One aspect of why this reasoning is fallacious: it’s contingent on a dreadfully small sample size. The “modern era” of presidential primaries is regarded as beginning in 1972, when a host of reforms changed the way nominees were selected to include more democratic participation. Therefore, a grand total of 11 cycles comprise the sample size which these nay-sayers insist is supposed to be so predictive of future election outcomes. (And that includes years in which primaries were uncontested, such as the 2012 Democratic presidential primary or the 2004 Republican presidential primary.)

Further, there’s little reason to believe that the 1988 Democratic presidential primary, for instance, bears any useful lessons for how the 2016 Democratic presidential primary might unfold. These two cycles will have occurred in vastly different social/economic/political contexts, with vastly different sets of variables at work — ranging from profound changes in media, to campaign finance, to US foreign policy. I mean, the list of massive differences between American life in 1988 and 2016 is just going to be endless.
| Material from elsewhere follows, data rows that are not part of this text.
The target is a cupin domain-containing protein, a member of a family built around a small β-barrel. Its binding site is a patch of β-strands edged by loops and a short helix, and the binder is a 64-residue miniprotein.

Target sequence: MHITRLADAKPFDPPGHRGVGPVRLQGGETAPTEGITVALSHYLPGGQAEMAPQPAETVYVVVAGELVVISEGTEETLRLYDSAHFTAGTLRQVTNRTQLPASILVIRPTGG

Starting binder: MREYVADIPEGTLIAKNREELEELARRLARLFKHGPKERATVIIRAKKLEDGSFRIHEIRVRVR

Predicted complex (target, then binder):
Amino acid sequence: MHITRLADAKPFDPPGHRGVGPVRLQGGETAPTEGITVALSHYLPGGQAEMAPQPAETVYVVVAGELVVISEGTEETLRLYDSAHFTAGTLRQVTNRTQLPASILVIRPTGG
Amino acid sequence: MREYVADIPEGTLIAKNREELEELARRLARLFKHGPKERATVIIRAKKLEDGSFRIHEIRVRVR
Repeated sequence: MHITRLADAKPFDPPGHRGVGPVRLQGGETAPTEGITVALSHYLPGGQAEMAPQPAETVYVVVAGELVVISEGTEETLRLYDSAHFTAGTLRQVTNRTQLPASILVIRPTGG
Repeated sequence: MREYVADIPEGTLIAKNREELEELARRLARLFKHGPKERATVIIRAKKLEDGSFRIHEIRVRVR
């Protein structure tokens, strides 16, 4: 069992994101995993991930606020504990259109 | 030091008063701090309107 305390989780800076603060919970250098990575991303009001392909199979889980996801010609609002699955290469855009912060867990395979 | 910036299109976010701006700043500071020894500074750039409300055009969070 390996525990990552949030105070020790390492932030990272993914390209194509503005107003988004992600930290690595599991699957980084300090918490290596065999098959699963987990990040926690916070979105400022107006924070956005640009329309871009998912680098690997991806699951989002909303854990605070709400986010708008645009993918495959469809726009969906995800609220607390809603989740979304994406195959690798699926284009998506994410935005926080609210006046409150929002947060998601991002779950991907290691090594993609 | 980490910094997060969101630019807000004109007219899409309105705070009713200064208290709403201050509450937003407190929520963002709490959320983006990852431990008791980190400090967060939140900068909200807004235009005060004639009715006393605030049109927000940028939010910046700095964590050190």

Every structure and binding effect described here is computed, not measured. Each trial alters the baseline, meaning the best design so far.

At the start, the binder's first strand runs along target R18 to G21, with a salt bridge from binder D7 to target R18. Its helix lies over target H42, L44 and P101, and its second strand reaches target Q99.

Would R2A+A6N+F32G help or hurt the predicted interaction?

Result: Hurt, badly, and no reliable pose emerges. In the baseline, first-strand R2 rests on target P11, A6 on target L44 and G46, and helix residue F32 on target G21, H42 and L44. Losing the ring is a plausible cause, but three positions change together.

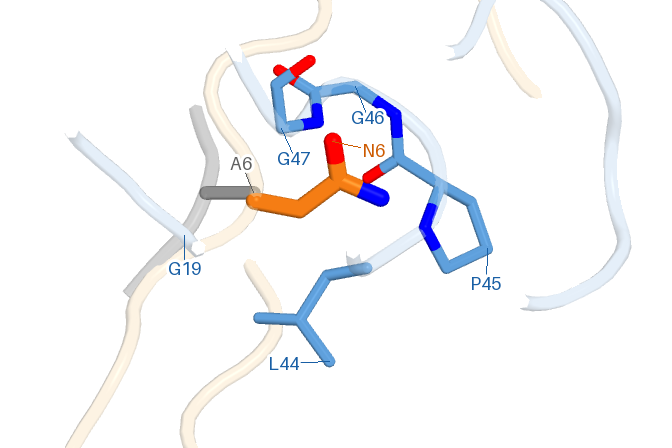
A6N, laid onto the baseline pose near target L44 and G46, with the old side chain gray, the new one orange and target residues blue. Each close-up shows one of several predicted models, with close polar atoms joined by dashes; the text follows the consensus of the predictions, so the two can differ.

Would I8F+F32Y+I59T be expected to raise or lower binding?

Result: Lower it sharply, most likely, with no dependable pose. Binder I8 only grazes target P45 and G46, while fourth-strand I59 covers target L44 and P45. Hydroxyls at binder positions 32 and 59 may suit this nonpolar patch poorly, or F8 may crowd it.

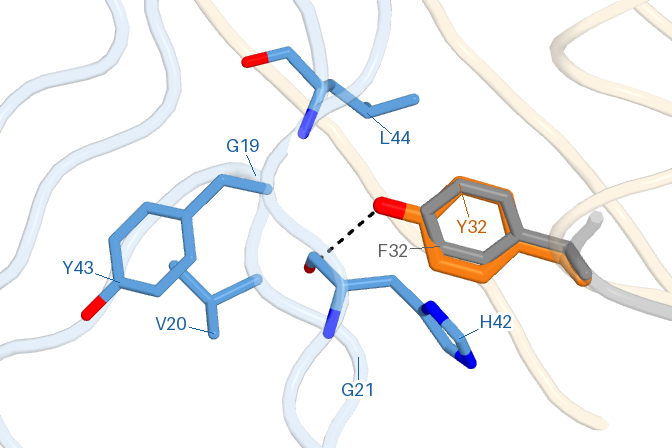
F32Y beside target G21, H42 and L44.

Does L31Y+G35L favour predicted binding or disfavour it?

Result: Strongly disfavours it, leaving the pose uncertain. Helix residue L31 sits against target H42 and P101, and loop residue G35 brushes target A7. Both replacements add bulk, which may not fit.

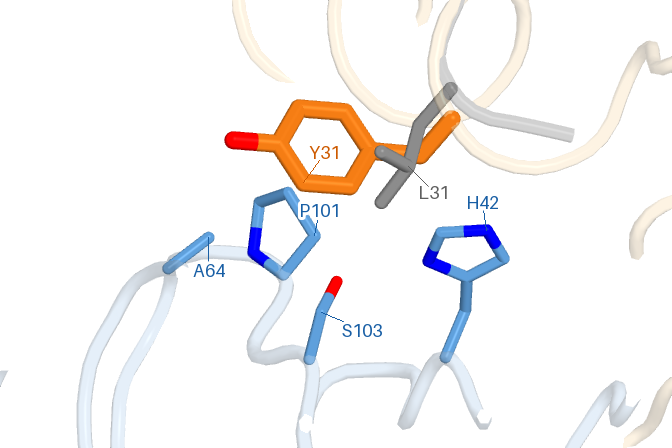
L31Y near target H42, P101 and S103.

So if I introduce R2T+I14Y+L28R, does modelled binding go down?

So the sample size here is pathetically small. We’ve only had one cycle during which the post-Citizens United framework was tested, that being the 2012 GOP primaries. You might recall that Sheldon Adelson bought Newt Gingrich a victory in the South Carolina primary that year. Prior to Sheldon’s sordid coup, pundits constantly repeated the mantra that the winner of the South Carolina primary always dictates the winner of the GOP presidential nomination. You also might recall that Mitt Romney won the the GOP presidential nomination that year.

Just to hammer the point home: we have zero precedent for how a Democratic presidential primary might function in a post-Citizens United framework. We literally have no idea how it is going to play out, because there is no precedent to which we can refer. All the “dark money” sloshing around is going to make things FAR, FAR more unpredictable than fatalistic pundits now suppose. That’s what I think, anyway.

Then there’s the more intangible reason why these sighs and eye-rolls are unwarranted: politics in the United States changes at a break-neck speed. Think of biennial elections from the period of 2004 to 2014. In 2004, the country re-elected War President George W. Bush, likely one of the worst presidents in history. Two years later, they tired of the Iraq War, and tossed the GOP out of Congress. (In hindsight, that feat was all the more remarkable, given how strongly midterm electorates tend to structurally favor Republicans.)

Then two years later, a guy named Barack Hussein Obama was elected in a landslide. Two years after that, the GOP swept back into power in a manner not seen since 1938. Two years after that, Obama got re-elected in a very weird way — incumbent presidents don’t generally win by¬†lesser margins than they received the first time. And we are still working through last week’s bizarre results.

You can’t predict what’s going to happen in the 2016 Iowa caucus, so stop pretending. People forget that Ron Paul — yes, kooky old Ron Paul — actually led the polls in Iowa shortly before the 2012 GOP caucus. He nearly won the Iowa caucus! Ron Paul! The man who pundits loathed so much that they could barely utter his name for years, and who was associated largely with hyper-committed internet trolls.

You didn’t predict Occupy Wall Street. You didn’t predict the 2008 financial crisis. You didn’t predict that Al Franken would be last week’s biggest Democratic winner, or that the Fox News personality-turned-GOP governor of Ohio would somehow win by 31 points, or that Ted Cruz would be the presidential front-runner. You don’t know squat. So stop making stupid predictions!